Rough Anthropic numbers:
- Normal input: 1× rate
- Cache write: 1.25× rate (one-time on first call)
- Cache read: 0.1× rate (per subsequent call)
Three calls with the same 50K prompt:
- Without caching: 3 × 50K × 1× = 150K-token-equivalent cost
- With caching: 50K × 1.25 + 2 × 50K × 0.1 = 72.5K-token-equivalent cost
- Savings: ~52%
Use cases that benefit most
- RAG with stable context — 10K+ tokens of retrieved docs that vary slowly across queries
- Long system prompts — extensive instructions, examples, persona definitions
- Multi-turn conversations — system prompt + earlier messages stay cached as the conversation grows
- Document Q&A — same document, many questions
Use cases that don't benefit
- Single-shot, one-time prompts — no repeat read, no cache benefit
- Prompts where every byte changes — random sampling, unique generation per call
- Tiny prompts — overhead of the cache write isn't worth it under ~1K tokens
Caveats
- Cache key is exact — change one whitespace and you miss. Normalize your prompts before sending.

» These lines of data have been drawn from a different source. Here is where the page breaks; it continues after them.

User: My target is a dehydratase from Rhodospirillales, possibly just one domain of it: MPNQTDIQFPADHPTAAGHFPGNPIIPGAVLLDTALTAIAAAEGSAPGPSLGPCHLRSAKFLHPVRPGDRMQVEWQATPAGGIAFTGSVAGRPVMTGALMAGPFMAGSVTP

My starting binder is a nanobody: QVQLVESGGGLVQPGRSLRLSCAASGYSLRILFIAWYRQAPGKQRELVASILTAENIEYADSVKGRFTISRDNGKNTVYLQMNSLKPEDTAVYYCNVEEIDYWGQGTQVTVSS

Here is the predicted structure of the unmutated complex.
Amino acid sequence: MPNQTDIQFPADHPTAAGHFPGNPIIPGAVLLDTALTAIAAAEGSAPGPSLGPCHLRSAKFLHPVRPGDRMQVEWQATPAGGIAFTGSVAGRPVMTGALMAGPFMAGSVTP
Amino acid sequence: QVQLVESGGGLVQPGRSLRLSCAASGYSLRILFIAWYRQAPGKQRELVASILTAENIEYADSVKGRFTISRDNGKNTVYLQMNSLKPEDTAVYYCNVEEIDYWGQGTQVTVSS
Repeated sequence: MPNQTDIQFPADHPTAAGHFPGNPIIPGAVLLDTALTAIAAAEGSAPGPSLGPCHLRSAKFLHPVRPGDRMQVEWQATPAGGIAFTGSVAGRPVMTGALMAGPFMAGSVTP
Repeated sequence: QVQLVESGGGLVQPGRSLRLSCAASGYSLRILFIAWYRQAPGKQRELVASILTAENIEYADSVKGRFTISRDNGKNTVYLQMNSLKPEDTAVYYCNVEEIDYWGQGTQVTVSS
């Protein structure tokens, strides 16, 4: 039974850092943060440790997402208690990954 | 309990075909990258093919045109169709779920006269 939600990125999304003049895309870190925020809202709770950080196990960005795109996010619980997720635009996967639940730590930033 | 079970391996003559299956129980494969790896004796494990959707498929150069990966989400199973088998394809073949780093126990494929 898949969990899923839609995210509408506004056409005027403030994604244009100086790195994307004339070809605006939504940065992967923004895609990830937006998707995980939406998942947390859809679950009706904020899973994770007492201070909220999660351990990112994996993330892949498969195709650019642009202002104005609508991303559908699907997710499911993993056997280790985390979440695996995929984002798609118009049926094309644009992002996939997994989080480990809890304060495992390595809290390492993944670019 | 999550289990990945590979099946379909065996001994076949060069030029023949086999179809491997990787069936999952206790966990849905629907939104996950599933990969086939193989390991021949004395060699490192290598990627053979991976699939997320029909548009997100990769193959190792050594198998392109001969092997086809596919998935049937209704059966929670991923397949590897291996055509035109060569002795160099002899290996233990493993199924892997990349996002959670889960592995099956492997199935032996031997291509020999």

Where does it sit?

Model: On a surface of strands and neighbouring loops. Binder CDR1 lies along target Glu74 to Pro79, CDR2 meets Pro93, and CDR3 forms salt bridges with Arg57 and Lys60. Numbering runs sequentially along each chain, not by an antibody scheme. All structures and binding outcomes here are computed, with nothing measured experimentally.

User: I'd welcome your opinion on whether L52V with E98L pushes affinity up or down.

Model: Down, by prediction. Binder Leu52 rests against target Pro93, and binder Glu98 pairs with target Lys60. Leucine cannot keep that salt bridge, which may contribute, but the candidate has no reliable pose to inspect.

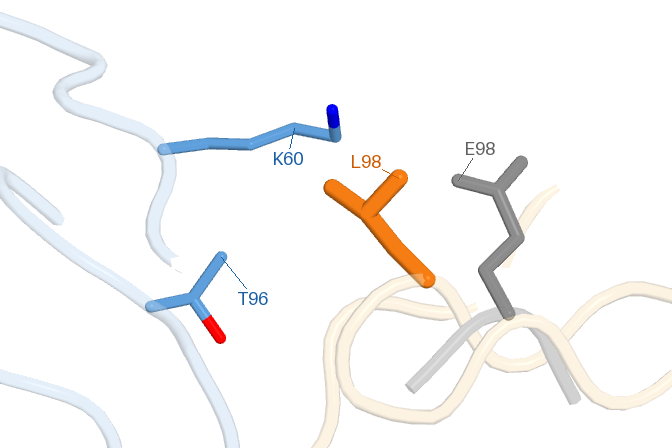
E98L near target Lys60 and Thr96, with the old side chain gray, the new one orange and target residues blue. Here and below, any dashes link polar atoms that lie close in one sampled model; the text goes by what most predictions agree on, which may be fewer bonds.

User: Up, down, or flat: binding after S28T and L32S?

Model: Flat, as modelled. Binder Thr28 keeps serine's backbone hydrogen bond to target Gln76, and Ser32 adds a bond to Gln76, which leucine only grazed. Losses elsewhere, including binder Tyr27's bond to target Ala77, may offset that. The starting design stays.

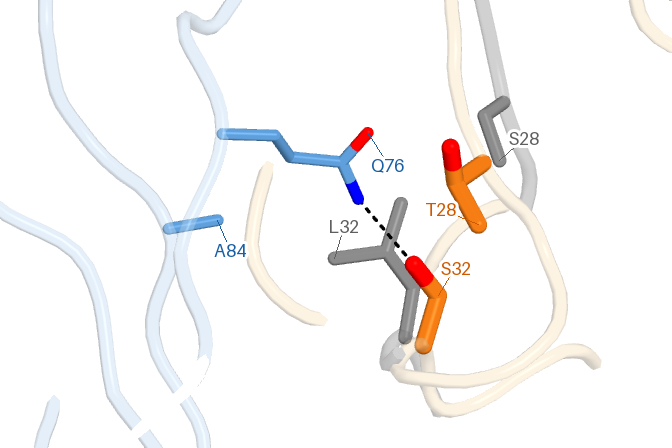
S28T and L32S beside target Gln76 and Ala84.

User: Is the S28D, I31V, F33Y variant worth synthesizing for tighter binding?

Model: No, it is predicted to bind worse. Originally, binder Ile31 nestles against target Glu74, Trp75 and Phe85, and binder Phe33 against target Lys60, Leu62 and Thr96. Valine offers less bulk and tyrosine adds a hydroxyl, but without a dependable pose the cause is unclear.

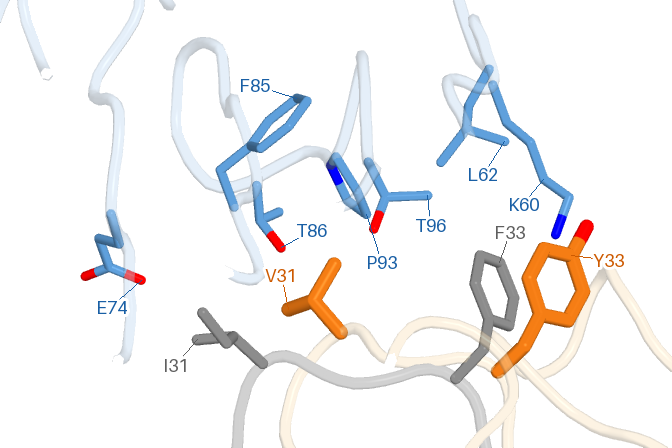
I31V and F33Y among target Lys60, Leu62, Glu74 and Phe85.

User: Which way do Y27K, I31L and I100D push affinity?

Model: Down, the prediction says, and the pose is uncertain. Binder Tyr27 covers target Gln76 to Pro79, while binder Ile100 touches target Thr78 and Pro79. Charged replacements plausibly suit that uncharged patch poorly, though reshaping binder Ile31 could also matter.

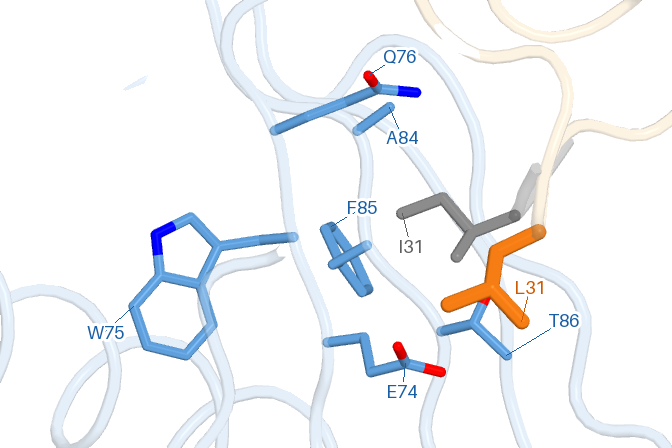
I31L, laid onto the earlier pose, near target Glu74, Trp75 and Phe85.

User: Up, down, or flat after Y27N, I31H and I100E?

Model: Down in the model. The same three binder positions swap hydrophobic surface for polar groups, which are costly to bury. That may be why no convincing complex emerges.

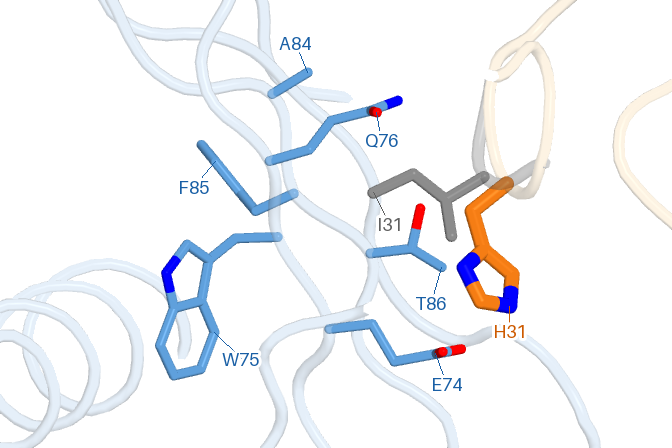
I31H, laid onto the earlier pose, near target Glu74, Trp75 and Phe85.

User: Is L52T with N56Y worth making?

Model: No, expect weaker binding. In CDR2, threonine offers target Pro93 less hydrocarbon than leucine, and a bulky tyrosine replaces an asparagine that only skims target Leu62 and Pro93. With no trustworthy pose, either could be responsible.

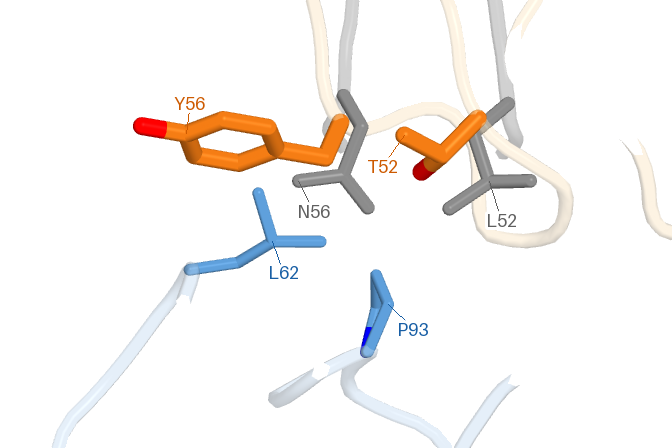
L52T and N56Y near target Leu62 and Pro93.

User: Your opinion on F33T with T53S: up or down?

- No cross-request cache. Different API calls (even from the same key) don't share a cache; each call gets its own. The cache is keyed per (provider, model, key, prefix).
- TTL is best-effort. Providers may evict before the stated TTL under memory pressure.
- Streaming + caching works fine — caching happens at the prompt-prefix layer, not the response layer.
- Tools and caching. Tool definitions count toward the cached prefix — define your tools in a stable order and they'll be cached too.